世界的な燃料費や原材料の急騰による値上げラッシュはとどまるところを知らず、2月も5000品目以上の食品で、値上げが相次いでいる。だがピンチなのは家計だけではない。日本の食そのものが危機的状況に陥っている──私たちの食卓の現在、そして未来について一般社団法人「全国農業協同組合中央会(JA全中)」代表理事会長の中家徹さんに聞いた。
世界的低水準の「食料自給率」が値上げの一因になっている
夕食の献立を考えるとき、あるいはスーパーで買い物をするとき、または外食をするとき、あなたは「何を基準に」食べるものを選んでいるだろうか。中家さんが私たちをとりまく「食」についてこう語る。
「私たちがいま食べているものの6割は、輸入に頼っているものです。日本の食料自給率(カロリーベース)はたった38%で、先進国では最低水準。田畑の肥料や家畜の飼料、燃料なども輸入に頼っているため、ウクライナ侵攻による世界的な値上げや品不足の影響を強く受けています。

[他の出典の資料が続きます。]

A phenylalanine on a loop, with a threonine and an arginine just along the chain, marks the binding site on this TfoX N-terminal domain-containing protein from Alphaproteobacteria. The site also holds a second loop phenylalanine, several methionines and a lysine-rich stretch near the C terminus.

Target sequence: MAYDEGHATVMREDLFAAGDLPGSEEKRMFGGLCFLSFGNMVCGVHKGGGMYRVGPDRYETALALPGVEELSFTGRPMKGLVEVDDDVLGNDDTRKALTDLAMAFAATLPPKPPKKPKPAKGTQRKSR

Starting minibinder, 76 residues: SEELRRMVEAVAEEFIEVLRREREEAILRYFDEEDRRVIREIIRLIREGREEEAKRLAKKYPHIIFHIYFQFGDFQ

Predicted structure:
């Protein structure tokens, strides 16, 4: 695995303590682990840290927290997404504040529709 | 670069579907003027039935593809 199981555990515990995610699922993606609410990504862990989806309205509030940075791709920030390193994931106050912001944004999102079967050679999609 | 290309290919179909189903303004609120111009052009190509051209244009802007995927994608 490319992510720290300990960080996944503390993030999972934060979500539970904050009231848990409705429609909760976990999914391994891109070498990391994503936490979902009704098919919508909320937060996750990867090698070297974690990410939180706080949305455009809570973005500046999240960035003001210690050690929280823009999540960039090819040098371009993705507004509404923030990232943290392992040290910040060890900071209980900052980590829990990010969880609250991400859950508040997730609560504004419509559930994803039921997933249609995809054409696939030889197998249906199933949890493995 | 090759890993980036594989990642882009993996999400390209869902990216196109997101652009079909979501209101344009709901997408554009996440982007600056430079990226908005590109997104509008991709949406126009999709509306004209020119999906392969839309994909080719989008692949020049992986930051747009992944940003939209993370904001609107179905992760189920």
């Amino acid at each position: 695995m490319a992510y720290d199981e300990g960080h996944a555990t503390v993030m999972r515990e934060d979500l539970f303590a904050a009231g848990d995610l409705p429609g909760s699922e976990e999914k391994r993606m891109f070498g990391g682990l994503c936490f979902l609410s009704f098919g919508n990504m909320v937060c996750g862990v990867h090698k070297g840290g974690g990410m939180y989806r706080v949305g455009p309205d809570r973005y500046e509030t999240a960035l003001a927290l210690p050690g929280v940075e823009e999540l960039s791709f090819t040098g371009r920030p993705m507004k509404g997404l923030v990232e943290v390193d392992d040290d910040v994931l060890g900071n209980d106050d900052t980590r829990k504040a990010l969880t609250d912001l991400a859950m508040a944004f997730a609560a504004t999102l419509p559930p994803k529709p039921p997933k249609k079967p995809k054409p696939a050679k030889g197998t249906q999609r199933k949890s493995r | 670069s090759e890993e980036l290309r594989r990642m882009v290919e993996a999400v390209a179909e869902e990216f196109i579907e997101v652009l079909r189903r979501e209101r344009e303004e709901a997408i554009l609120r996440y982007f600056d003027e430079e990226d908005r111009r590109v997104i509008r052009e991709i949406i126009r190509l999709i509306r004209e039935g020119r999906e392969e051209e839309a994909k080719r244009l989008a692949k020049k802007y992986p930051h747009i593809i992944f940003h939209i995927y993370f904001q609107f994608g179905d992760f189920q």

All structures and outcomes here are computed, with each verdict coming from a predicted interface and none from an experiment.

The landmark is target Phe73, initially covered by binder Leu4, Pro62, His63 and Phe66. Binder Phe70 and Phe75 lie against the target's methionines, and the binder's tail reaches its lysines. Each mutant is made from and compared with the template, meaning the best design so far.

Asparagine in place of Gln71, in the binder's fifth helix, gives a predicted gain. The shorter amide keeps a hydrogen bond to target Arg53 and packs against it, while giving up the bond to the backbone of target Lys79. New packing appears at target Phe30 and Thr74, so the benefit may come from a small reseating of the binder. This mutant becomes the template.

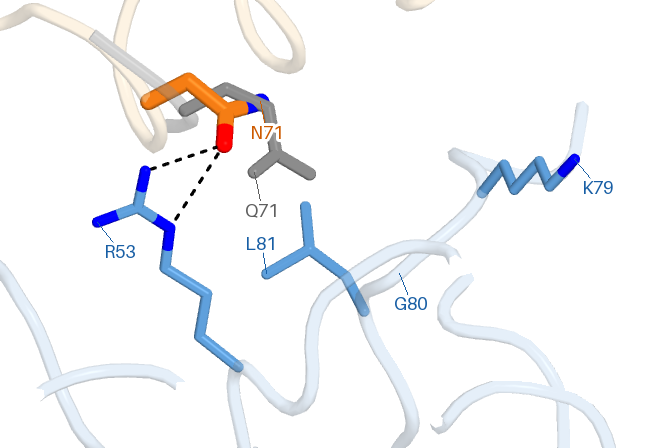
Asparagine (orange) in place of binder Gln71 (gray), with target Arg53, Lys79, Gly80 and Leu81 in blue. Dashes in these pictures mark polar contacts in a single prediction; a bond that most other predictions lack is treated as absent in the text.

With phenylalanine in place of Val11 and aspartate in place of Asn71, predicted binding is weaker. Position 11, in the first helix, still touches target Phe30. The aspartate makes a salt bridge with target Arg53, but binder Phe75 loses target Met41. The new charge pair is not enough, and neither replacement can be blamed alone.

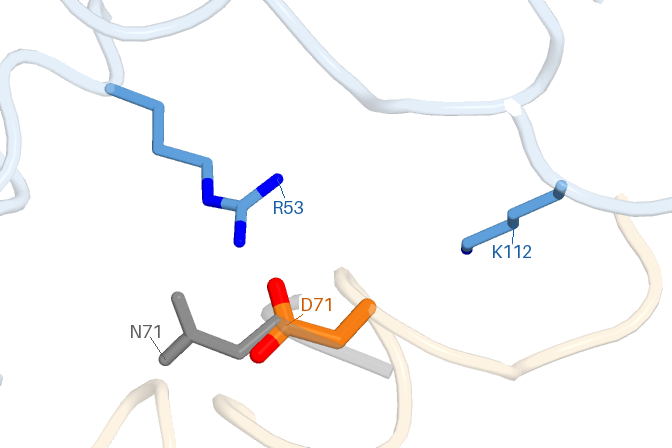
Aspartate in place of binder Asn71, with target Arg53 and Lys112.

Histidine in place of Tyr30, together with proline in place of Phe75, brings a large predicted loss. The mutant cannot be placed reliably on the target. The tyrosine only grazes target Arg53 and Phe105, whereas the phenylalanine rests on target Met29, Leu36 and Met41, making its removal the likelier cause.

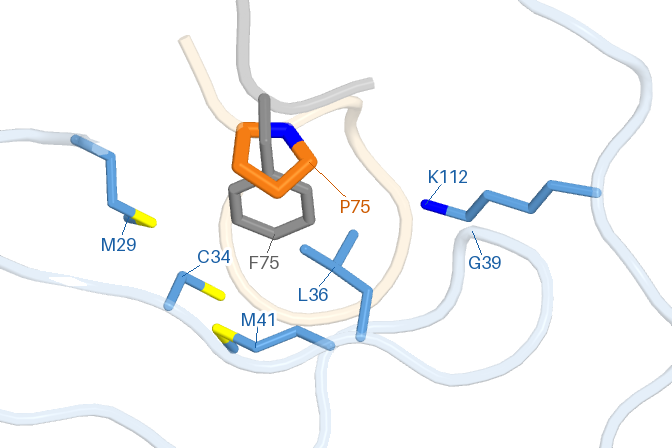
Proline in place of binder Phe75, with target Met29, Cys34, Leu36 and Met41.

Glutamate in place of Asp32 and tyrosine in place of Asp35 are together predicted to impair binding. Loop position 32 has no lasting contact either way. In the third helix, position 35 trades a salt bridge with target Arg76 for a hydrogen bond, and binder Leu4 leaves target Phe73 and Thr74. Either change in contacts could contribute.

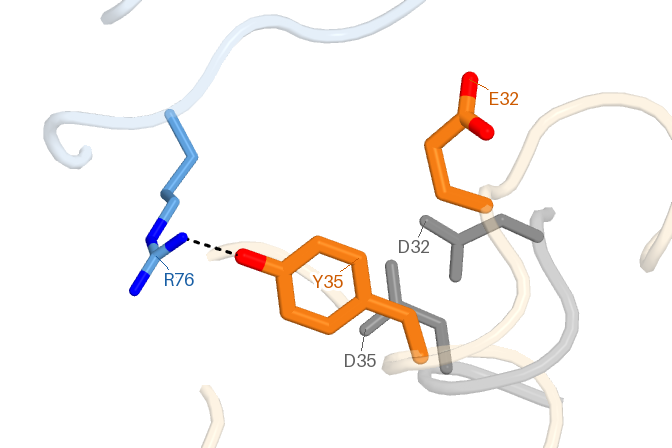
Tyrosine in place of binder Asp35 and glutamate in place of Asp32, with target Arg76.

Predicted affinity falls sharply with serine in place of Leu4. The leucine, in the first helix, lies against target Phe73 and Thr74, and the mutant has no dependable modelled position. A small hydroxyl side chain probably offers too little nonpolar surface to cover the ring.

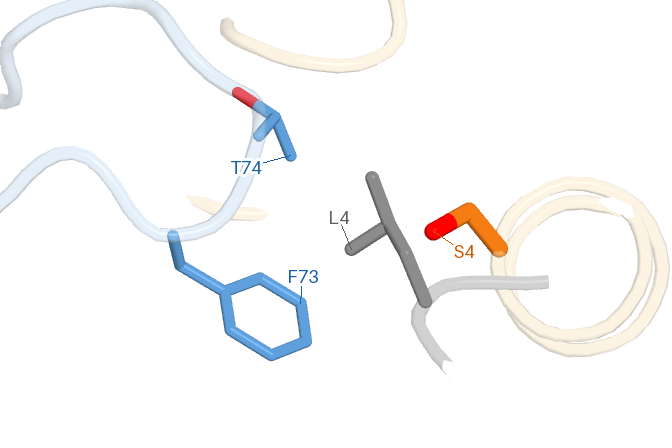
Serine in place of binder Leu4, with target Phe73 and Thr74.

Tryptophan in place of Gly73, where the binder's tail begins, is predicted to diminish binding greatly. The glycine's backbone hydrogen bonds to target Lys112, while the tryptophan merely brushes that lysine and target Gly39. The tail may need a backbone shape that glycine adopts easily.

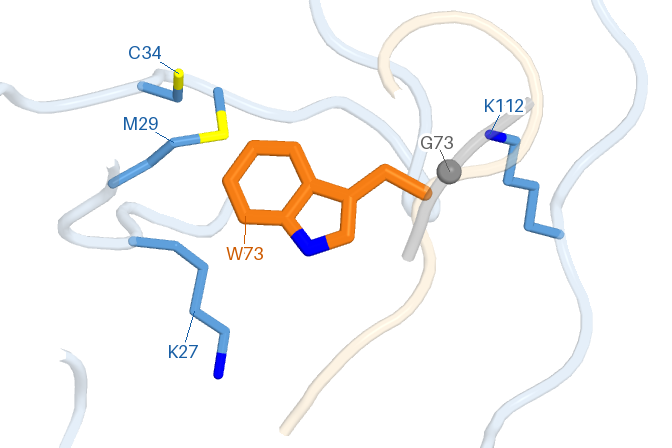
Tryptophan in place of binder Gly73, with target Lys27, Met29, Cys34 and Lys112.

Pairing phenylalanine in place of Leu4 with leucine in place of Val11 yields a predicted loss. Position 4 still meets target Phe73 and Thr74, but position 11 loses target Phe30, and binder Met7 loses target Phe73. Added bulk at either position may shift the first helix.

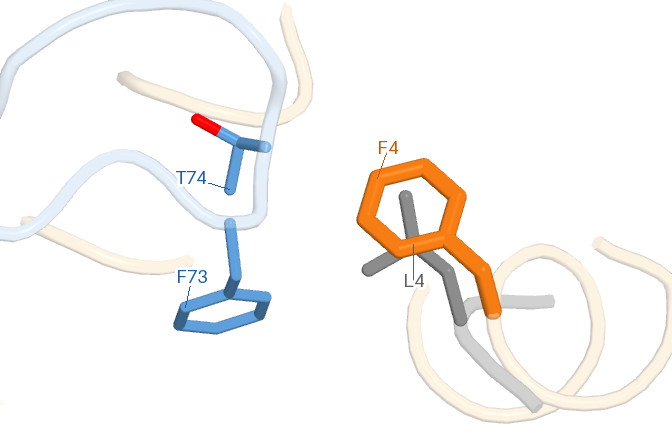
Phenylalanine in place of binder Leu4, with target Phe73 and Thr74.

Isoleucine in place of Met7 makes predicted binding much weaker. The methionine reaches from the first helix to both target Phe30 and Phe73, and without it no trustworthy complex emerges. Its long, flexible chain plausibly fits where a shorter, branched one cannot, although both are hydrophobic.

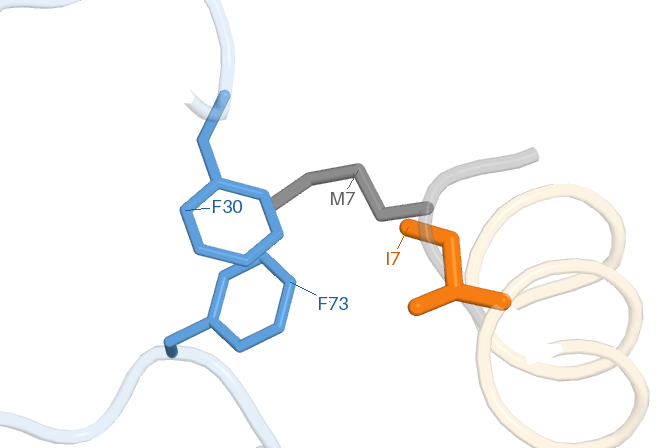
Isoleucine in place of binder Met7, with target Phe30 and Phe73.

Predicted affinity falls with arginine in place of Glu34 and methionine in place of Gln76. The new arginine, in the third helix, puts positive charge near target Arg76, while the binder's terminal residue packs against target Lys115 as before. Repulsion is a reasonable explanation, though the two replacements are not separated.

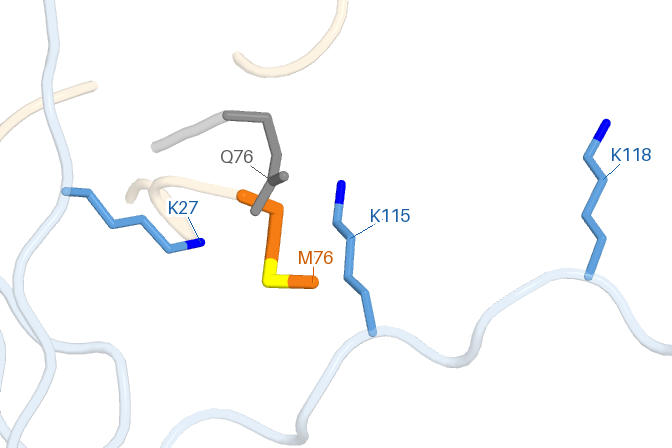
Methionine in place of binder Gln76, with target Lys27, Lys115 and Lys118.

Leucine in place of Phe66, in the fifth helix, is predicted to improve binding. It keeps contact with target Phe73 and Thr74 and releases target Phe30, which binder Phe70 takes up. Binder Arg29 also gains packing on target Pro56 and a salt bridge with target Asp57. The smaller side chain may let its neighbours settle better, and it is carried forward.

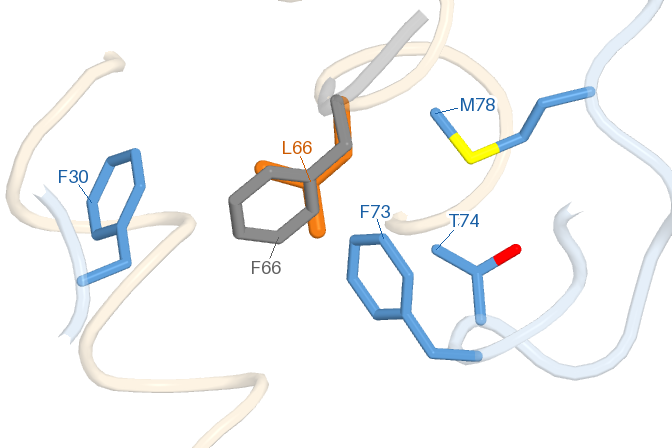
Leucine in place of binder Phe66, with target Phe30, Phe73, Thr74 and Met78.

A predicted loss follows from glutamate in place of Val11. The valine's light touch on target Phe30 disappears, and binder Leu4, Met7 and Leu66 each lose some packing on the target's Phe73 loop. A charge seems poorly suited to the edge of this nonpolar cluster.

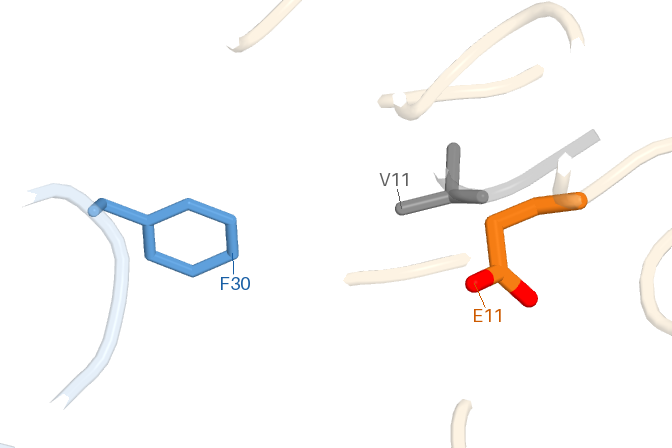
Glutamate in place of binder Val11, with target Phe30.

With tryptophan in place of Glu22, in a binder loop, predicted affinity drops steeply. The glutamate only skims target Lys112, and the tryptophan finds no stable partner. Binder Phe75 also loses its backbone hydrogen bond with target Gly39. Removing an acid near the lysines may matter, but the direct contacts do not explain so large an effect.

加えて、今後は人口増による世界的な食料不足も懸念されています。世界の人口は80億人を超え、飢餓人口は8億2800万人ともいわれています。大雨、熱波、猛暑や干ばつなどの異常気象が世界各地で発生し、食料の生産に被害が出ており、日本でも自然災害により農作物に甚大な被害を受けるケースが増えています。
例えば1時間の降水量80mm以上の強い雨が降る回数も、統計が始まった1981年からの10年間に比べて、直近10年間では約1.6倍になりました。将来的にはもっと人口が増えて、世界規模で食料の争奪戦が起きる可能性があるのです」(中家さん・以下同)
低い自給率と、決して想定外ではなくなっている食糧難に加え、国産農畜産物の需要が減少している。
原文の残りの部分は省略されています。